A 42-year-old man with Down syndrome presented with fever and facial ecchymosis. A full blood count showed: white blood cells 21.0 × 109/l, haemoglobin concentration 89 g/l and platelets 14 × 109/l. The blood film showed 30% small to medium sized blast cells with scant cytoplasm and anisopoikilocytosis with dacrocytes. A bone marrow aspiration was performed. The bone marrow was hypercellular, with the presence of 40% of heterogeneous blast cells. Most blast cells were similar to those in the peripheral blood, being small with round to slightly irregular nuclei and scant agranular cytoplasm, but medium to large blast cells with irregular nuclei and cytoplasmic blebs were also present. Moreover, a small proportion of blasts were very large, either multinucleated or with polylobulated nuclei with a moderate amount of cytoplasm with blebs and, sometimes, coarse myeloperoxidase (MPO)-negative granules (all images, ×100 objective). Dysplasia was present in 12% of erythroid cells. Abundant examples of erythrophagocytosis by leukaemic blast cells were present (top images). Multiple mitosis were observed with some mitotic figures indicating that the cells were hyperdiploid (bottom left image). The blasts were positive for cluster of differentiation (CD)117, CD33, CD34, CD41 and CD61, and negative for MPO, CD71 and CD14 by flow cytometry.
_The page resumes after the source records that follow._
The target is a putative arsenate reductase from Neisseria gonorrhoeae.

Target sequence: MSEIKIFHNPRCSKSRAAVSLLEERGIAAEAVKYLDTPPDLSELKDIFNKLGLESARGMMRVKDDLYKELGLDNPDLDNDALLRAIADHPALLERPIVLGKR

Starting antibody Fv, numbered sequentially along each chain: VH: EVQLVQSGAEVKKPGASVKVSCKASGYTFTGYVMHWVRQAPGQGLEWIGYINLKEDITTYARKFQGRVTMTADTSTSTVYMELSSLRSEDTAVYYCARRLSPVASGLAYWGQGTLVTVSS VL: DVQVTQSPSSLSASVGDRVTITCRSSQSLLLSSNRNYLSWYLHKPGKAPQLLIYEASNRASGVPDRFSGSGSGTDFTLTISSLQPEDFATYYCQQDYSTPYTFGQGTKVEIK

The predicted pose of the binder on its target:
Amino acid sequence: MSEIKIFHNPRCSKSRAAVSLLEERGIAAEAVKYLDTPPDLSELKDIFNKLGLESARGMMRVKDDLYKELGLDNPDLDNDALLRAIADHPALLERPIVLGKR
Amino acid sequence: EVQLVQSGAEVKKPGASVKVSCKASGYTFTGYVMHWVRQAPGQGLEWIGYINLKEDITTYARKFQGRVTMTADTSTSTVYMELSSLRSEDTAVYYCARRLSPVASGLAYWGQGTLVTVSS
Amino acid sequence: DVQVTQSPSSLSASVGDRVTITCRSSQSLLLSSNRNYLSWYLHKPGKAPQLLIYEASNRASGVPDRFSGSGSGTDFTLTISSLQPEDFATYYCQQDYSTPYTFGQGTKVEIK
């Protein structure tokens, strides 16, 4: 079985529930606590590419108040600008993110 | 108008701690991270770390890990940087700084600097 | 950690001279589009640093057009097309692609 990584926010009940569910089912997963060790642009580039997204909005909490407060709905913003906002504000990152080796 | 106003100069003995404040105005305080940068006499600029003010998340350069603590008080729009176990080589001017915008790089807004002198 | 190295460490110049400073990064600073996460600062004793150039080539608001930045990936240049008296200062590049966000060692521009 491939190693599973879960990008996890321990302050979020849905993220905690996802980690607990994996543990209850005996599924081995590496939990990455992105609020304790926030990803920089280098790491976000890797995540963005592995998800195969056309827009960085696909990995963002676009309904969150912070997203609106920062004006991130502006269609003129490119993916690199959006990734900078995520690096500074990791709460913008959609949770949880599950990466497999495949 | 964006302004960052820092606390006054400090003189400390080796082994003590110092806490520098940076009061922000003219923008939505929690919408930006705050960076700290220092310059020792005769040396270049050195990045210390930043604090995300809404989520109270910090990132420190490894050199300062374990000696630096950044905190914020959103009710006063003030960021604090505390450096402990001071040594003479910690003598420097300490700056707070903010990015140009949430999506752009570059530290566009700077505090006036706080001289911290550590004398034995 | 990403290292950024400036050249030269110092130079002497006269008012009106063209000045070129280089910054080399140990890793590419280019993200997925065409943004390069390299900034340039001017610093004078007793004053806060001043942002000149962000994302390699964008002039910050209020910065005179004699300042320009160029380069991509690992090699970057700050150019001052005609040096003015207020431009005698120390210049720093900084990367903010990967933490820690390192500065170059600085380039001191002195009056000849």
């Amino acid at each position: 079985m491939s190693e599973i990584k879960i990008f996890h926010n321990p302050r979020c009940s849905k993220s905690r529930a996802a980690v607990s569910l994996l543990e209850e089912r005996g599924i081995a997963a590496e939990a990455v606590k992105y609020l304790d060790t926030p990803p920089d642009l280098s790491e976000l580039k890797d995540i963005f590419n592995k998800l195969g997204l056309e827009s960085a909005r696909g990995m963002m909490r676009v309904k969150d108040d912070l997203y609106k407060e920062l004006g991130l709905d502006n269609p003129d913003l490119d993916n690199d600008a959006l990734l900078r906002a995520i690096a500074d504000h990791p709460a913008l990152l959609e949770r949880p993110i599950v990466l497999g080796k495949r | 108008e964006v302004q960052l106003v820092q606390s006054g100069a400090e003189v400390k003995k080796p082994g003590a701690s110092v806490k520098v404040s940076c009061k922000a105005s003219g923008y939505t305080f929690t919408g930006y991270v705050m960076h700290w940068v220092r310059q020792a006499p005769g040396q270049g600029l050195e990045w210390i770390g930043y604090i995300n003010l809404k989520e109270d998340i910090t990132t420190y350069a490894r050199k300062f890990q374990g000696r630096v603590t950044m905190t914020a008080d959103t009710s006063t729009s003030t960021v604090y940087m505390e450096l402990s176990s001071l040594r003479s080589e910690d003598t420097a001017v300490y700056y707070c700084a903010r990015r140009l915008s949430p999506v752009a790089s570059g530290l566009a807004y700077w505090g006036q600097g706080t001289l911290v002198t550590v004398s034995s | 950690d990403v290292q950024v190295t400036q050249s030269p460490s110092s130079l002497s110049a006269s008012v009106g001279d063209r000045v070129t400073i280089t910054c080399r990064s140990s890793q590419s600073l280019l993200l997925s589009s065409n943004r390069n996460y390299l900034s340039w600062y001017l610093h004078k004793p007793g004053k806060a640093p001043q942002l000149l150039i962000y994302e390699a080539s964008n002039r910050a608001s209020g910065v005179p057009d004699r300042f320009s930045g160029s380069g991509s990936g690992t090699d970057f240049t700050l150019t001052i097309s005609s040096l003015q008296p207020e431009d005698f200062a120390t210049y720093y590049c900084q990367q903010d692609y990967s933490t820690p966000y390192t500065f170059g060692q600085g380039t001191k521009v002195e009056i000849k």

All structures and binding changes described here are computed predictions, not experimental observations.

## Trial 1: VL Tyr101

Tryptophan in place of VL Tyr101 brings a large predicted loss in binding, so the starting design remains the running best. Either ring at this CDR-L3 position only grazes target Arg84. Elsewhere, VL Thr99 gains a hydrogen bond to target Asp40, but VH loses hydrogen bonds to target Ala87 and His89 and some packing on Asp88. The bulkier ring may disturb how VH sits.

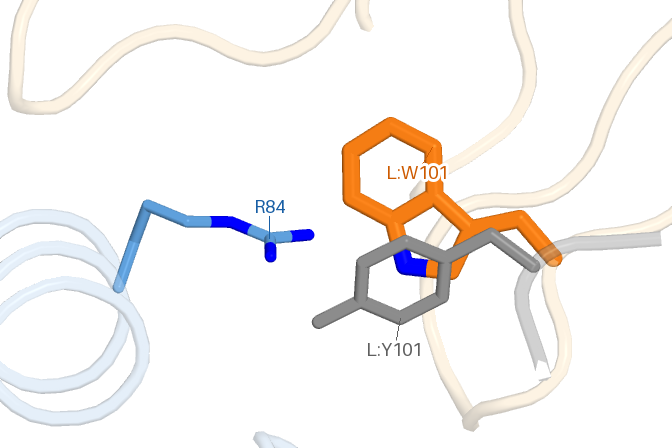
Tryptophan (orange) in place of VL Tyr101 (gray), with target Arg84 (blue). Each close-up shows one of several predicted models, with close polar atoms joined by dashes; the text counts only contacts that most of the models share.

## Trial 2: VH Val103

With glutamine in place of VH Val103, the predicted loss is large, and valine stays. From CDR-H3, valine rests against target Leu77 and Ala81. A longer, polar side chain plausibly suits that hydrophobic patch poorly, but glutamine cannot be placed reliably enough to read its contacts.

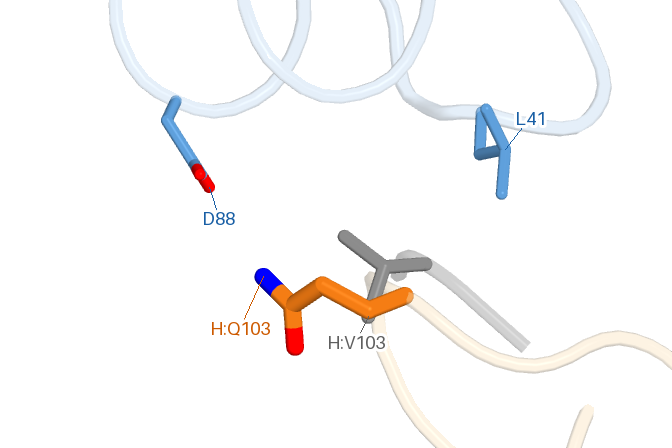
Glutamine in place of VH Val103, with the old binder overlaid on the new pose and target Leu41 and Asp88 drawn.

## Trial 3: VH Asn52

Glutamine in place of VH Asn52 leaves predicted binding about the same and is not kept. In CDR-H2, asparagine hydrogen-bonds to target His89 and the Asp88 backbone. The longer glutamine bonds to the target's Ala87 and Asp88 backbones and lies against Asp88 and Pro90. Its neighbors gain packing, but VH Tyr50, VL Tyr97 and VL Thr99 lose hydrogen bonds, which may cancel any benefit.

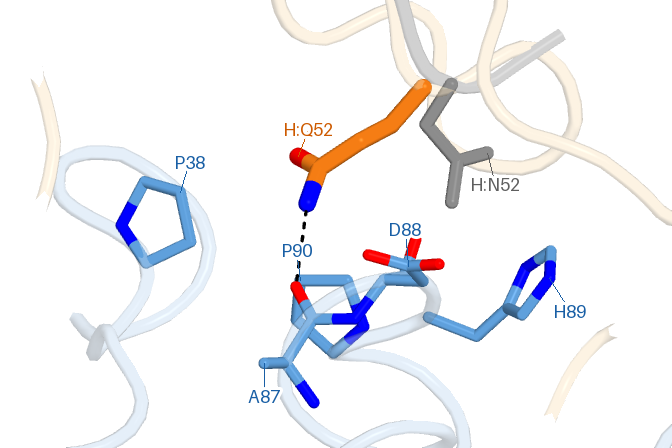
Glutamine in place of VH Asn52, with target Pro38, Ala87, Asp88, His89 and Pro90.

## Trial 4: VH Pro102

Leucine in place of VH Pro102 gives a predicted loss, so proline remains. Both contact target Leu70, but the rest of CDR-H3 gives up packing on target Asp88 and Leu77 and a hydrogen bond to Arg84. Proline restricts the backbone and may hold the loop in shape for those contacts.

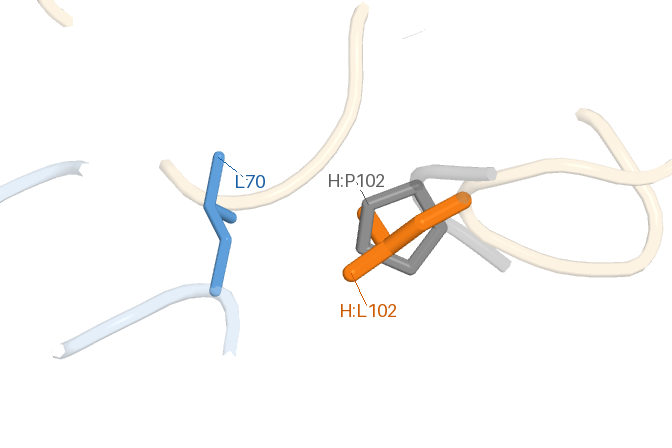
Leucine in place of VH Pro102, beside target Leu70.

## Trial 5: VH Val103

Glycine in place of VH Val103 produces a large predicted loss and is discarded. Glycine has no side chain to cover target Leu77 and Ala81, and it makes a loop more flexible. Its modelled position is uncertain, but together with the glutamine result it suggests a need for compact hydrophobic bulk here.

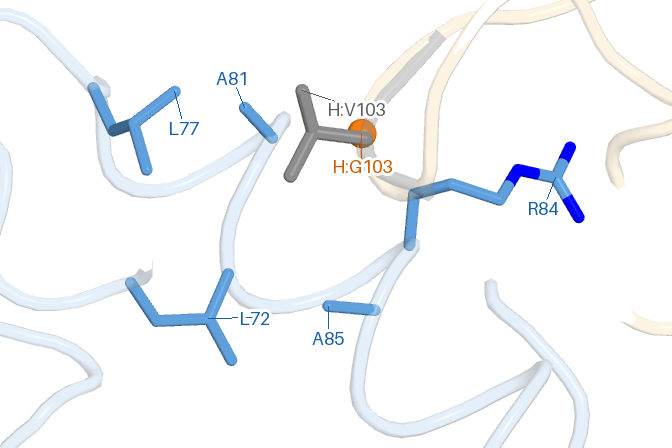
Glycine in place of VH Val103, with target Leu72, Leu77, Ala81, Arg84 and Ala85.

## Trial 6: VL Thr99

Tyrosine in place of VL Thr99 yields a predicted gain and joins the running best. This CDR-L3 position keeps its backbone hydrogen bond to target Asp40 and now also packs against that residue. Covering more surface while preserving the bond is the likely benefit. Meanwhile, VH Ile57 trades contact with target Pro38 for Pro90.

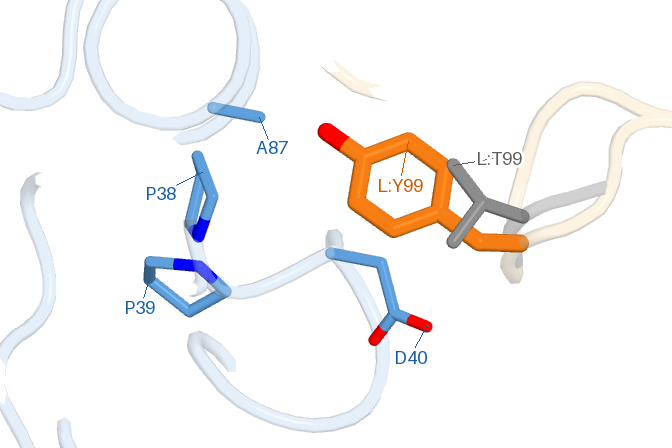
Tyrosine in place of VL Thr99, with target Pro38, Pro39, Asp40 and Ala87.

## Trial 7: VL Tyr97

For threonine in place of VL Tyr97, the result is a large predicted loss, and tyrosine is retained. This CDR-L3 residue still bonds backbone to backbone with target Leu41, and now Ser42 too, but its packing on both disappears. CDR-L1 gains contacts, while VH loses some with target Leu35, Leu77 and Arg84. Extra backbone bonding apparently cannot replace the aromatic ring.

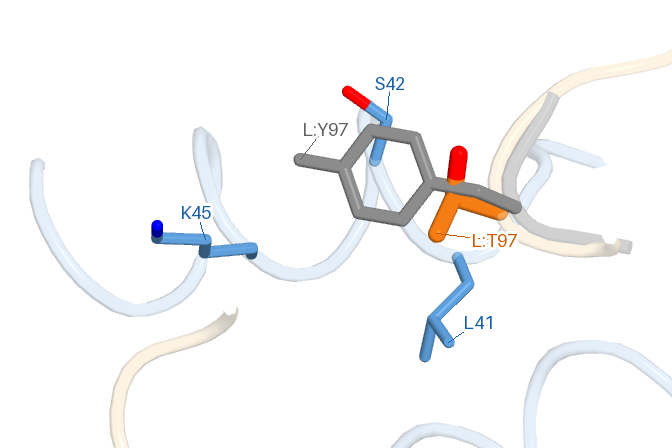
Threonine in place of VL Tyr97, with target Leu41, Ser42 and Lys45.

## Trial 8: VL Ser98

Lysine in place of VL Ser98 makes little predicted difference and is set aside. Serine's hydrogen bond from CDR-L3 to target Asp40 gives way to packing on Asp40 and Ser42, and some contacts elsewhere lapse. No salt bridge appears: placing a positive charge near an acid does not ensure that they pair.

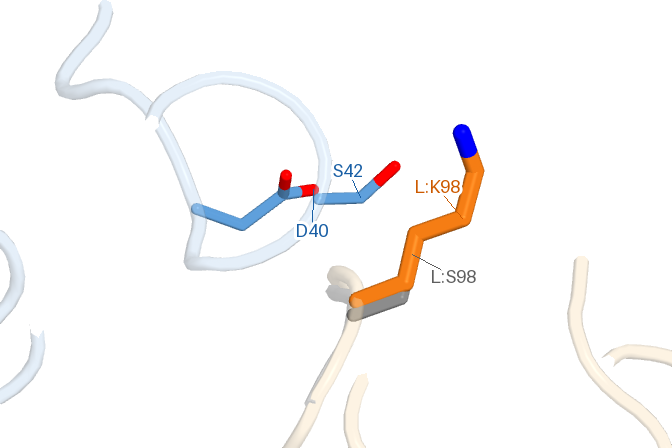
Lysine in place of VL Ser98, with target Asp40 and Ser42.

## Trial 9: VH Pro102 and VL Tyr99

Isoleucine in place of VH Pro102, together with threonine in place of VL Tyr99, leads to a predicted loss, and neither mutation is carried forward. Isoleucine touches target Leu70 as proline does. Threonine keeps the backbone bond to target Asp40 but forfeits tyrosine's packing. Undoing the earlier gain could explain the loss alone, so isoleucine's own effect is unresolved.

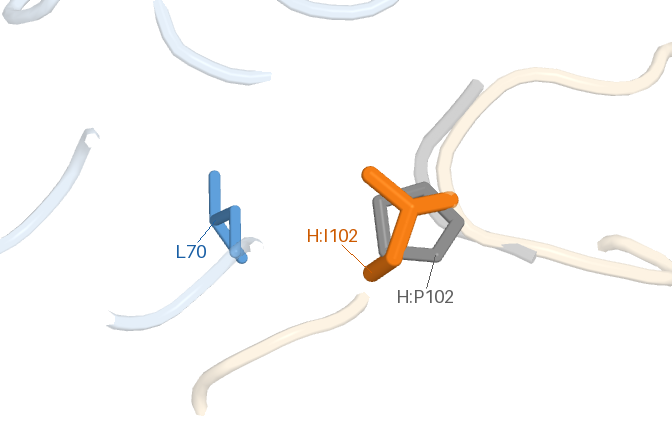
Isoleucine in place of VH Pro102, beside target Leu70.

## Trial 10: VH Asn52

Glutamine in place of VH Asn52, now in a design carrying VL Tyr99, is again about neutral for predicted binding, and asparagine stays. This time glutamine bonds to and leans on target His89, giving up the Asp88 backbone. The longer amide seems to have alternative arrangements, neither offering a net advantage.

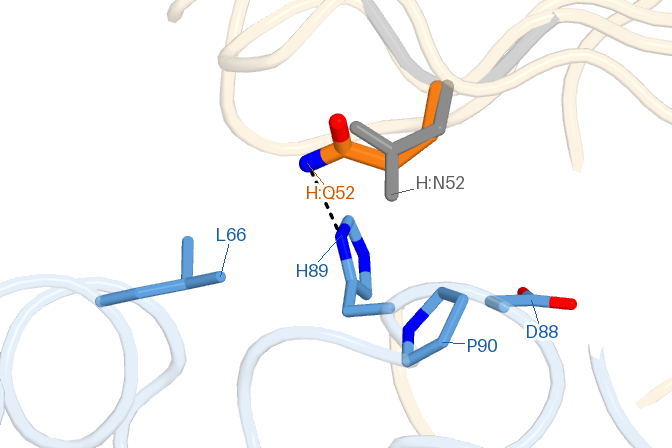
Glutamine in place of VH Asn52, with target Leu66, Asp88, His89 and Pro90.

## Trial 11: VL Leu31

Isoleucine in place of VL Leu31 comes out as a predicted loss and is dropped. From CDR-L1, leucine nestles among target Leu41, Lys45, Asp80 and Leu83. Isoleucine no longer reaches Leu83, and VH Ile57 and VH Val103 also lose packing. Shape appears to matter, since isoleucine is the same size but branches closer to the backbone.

There was a complex karyotype with monosomy of 7 and 16, a marker chromosome and the known germline trisomy of 21. GATA-binding protein 1 (GATA1) Sanger sequencing showed no mutations. A diagnosis of myeloid leukaemia associated with Down syndrome (acute megakaryoblastic leukaemia) was made. However, the age of the patient and the absence of a GATA1 mutation suggest that this case differs from the cases usually reported in the first 5 years of life. The patient received induction treatment with ‘3+7’ (idarubicin and cytarabine) and FLAG-IDA (fludarabine, cytarabine and idarubicin) regimens; however, the disease was refractory to treatment and the patient died at 4 months after diagnosis. Erythrophagocytosis by leukaemic blasts is a rare finding in acute myeloid leukaemia. It has been reported in leukaemias with monocytic or megakaryocytic morphology and the presence of t(8;16)(p11.21;13.3), inv(8)(p11.21q13.3) or tetraploidy.